Items from a data source:
· · · · · · ·
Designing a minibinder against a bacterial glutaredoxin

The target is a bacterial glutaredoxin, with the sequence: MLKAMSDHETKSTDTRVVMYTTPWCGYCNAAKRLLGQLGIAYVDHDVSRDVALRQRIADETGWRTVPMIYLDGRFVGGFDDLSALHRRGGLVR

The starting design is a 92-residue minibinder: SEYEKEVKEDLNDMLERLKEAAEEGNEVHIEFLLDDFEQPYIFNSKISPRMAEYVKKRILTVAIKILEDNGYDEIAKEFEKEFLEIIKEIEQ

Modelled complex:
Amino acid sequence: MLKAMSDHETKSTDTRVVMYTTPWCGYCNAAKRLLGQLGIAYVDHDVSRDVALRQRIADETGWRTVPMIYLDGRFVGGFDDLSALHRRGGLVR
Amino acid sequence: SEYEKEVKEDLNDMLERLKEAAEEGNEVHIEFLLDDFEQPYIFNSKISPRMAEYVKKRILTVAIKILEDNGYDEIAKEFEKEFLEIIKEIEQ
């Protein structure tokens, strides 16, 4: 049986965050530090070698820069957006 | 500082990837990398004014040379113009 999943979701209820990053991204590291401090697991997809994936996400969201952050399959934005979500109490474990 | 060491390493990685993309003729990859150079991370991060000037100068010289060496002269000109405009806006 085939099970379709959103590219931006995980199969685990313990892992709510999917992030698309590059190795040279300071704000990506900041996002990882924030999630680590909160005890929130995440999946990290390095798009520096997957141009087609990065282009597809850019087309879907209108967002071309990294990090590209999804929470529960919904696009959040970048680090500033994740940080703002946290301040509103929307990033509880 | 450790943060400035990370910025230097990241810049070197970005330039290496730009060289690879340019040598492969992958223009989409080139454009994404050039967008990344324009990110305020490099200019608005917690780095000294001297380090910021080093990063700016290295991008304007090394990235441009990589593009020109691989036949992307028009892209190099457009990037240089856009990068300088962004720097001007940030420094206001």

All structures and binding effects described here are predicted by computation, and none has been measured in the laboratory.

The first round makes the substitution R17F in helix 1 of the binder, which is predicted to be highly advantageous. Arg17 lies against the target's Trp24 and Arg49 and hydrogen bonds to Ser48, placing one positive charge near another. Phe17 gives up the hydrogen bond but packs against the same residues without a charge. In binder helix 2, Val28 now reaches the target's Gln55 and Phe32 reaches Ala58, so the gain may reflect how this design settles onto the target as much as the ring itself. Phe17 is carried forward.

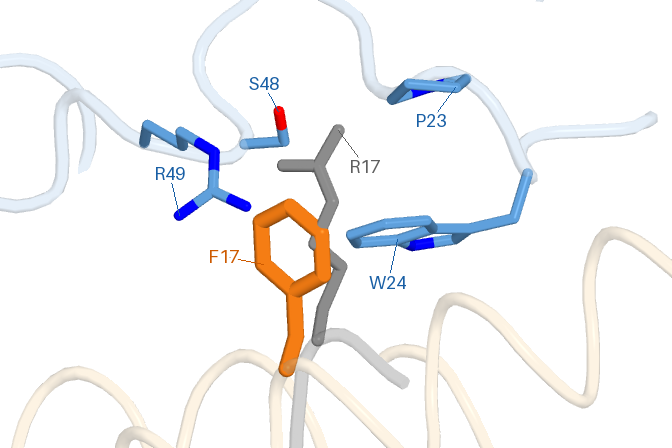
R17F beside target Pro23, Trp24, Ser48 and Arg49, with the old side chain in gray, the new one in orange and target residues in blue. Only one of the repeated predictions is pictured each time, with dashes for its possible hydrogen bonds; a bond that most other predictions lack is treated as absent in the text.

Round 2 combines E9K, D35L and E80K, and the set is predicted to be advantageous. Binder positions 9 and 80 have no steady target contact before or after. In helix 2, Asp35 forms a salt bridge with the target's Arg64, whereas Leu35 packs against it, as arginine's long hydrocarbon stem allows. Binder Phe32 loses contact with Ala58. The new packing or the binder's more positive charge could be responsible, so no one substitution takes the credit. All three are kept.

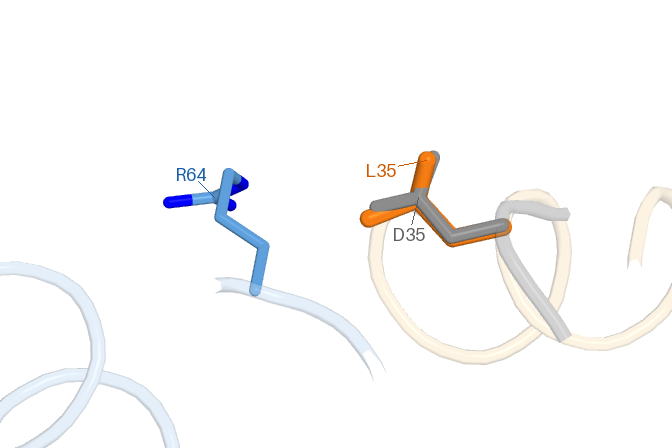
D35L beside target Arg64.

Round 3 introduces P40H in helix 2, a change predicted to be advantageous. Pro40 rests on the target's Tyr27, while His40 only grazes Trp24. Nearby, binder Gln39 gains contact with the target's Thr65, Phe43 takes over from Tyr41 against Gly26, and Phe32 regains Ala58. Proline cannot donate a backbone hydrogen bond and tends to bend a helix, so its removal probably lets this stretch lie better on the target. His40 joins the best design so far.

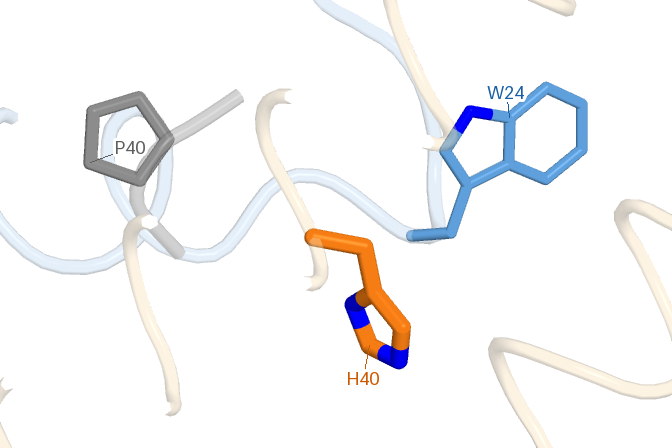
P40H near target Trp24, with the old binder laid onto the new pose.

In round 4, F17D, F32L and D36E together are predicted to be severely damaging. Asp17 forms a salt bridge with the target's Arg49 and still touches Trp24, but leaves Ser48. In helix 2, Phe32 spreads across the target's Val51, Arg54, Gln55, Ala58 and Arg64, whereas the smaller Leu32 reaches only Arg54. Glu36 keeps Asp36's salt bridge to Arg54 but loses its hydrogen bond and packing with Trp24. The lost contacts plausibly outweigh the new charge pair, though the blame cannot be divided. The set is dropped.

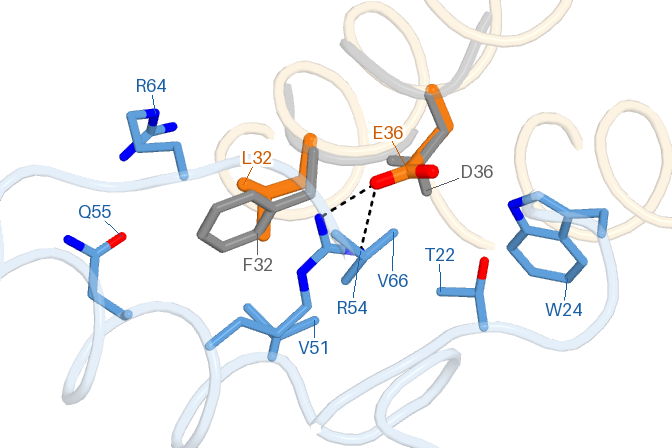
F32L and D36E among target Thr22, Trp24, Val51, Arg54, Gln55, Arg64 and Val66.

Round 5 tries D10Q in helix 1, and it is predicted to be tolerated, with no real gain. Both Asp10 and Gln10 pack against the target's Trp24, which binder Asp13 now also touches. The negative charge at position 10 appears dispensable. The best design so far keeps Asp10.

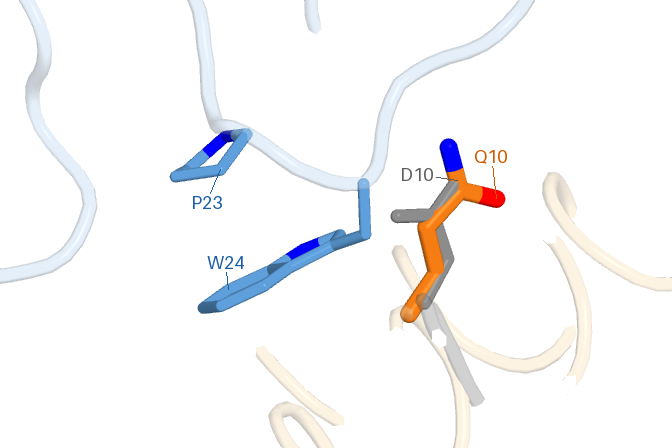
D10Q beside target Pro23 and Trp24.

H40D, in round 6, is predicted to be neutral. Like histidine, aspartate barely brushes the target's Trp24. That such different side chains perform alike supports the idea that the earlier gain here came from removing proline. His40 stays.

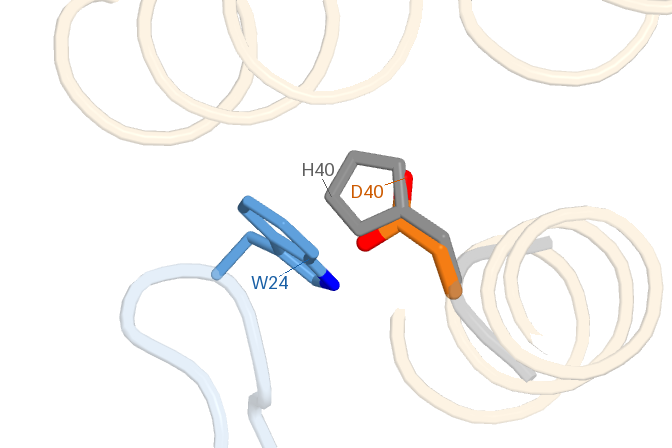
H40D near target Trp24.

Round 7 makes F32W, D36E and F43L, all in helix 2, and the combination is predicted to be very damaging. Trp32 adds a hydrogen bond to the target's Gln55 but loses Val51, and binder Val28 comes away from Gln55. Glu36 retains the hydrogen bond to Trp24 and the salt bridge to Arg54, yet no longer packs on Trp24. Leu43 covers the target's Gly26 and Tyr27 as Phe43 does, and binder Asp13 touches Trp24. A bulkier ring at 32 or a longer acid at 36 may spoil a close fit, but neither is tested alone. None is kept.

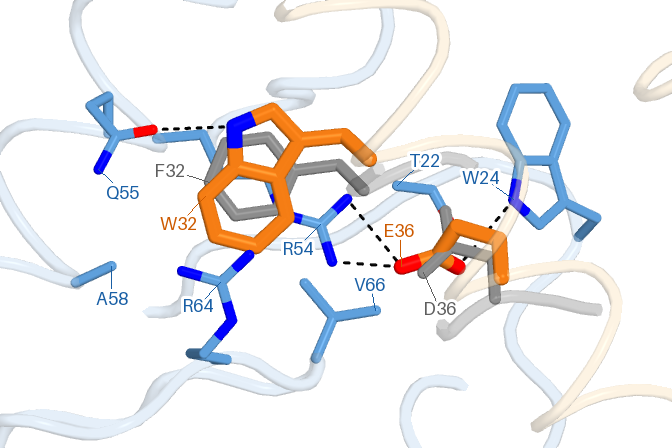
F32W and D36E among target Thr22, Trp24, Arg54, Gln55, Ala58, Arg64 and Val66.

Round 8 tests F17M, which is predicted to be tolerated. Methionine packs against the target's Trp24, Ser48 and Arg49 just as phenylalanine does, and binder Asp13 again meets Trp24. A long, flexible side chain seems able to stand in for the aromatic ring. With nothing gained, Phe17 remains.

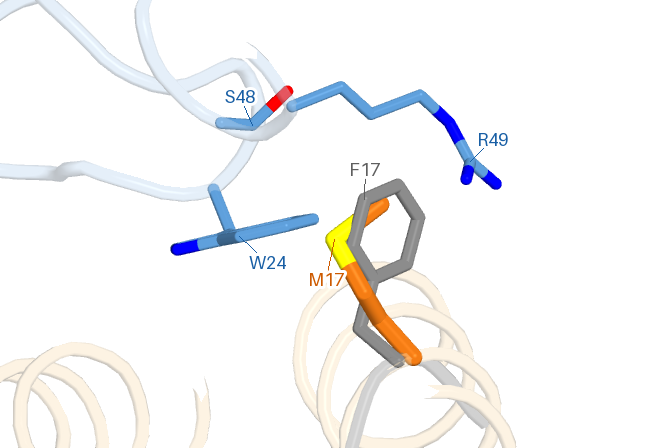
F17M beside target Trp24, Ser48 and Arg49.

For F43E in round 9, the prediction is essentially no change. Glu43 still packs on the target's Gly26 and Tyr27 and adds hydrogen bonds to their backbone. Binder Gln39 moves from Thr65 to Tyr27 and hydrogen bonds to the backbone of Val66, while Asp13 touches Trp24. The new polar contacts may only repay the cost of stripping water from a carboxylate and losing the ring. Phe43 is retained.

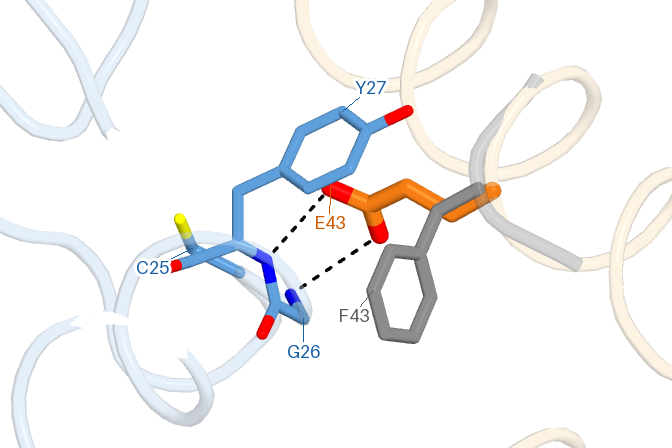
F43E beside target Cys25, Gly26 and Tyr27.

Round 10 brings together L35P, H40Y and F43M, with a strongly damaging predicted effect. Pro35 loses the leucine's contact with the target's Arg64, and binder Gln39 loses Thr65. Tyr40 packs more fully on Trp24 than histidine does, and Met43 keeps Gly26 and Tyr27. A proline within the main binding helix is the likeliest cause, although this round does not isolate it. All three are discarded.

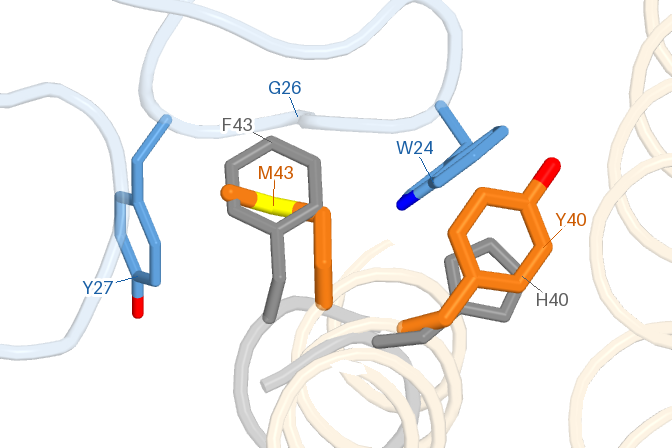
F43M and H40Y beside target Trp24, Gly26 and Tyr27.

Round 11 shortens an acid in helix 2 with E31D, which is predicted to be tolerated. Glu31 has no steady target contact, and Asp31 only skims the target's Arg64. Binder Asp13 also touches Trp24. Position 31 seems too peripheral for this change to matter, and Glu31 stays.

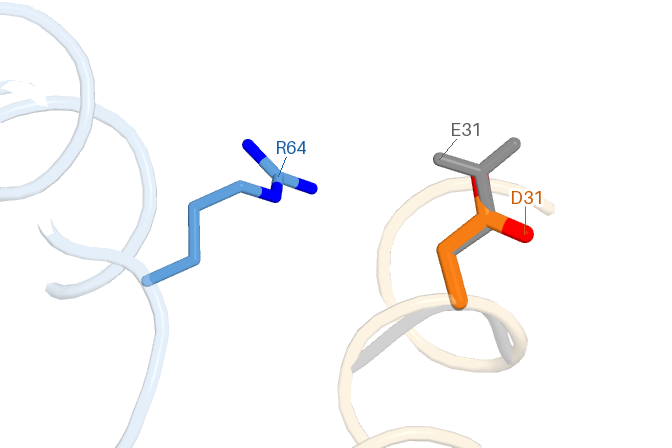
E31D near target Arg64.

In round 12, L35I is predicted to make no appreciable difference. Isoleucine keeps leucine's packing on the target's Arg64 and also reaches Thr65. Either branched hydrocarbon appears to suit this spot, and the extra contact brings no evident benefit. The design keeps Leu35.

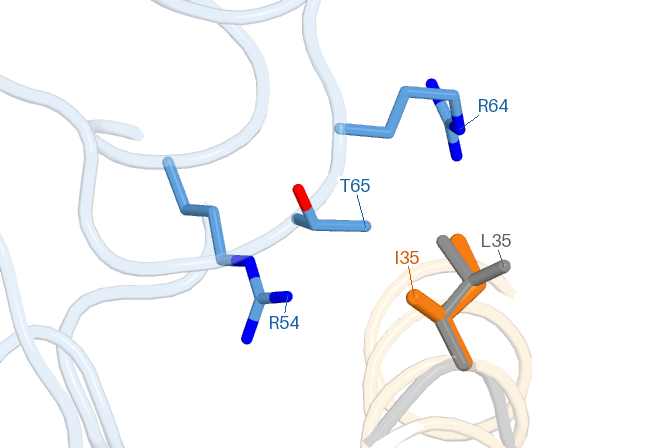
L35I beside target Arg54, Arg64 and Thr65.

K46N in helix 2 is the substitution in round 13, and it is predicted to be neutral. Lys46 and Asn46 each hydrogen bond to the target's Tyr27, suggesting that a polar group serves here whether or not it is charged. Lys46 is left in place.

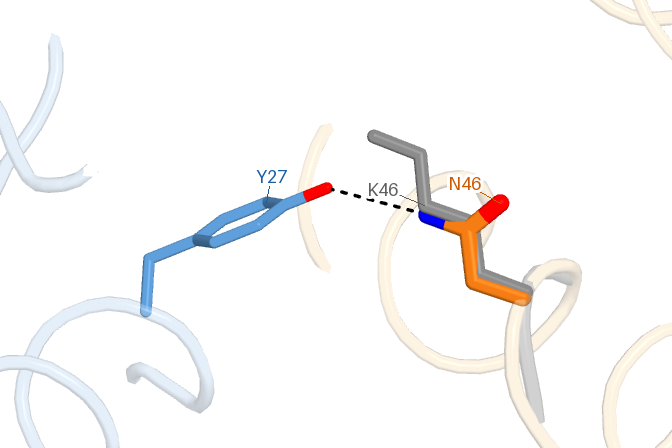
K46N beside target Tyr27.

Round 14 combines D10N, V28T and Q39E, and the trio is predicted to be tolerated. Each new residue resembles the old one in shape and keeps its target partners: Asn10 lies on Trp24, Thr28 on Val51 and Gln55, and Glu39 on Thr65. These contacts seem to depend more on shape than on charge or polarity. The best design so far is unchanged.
· · · · · · ·
§ What to do:
Looking over the records, find each line with the word "glutaredoxin" and copy it.

§ Final answer:
Designing a minibinder against a bacterial glutaredoxin
The target is a bacterial glutaredoxin, with the sequence: MLKAMSDHETKSTDTRVVMYTTPWCGYCNAAKRLLGQLGIAYVDHDVSRDVALRQRIADETGWRTVPMIYLDGRFVGGFDDLSALHRRGGLVR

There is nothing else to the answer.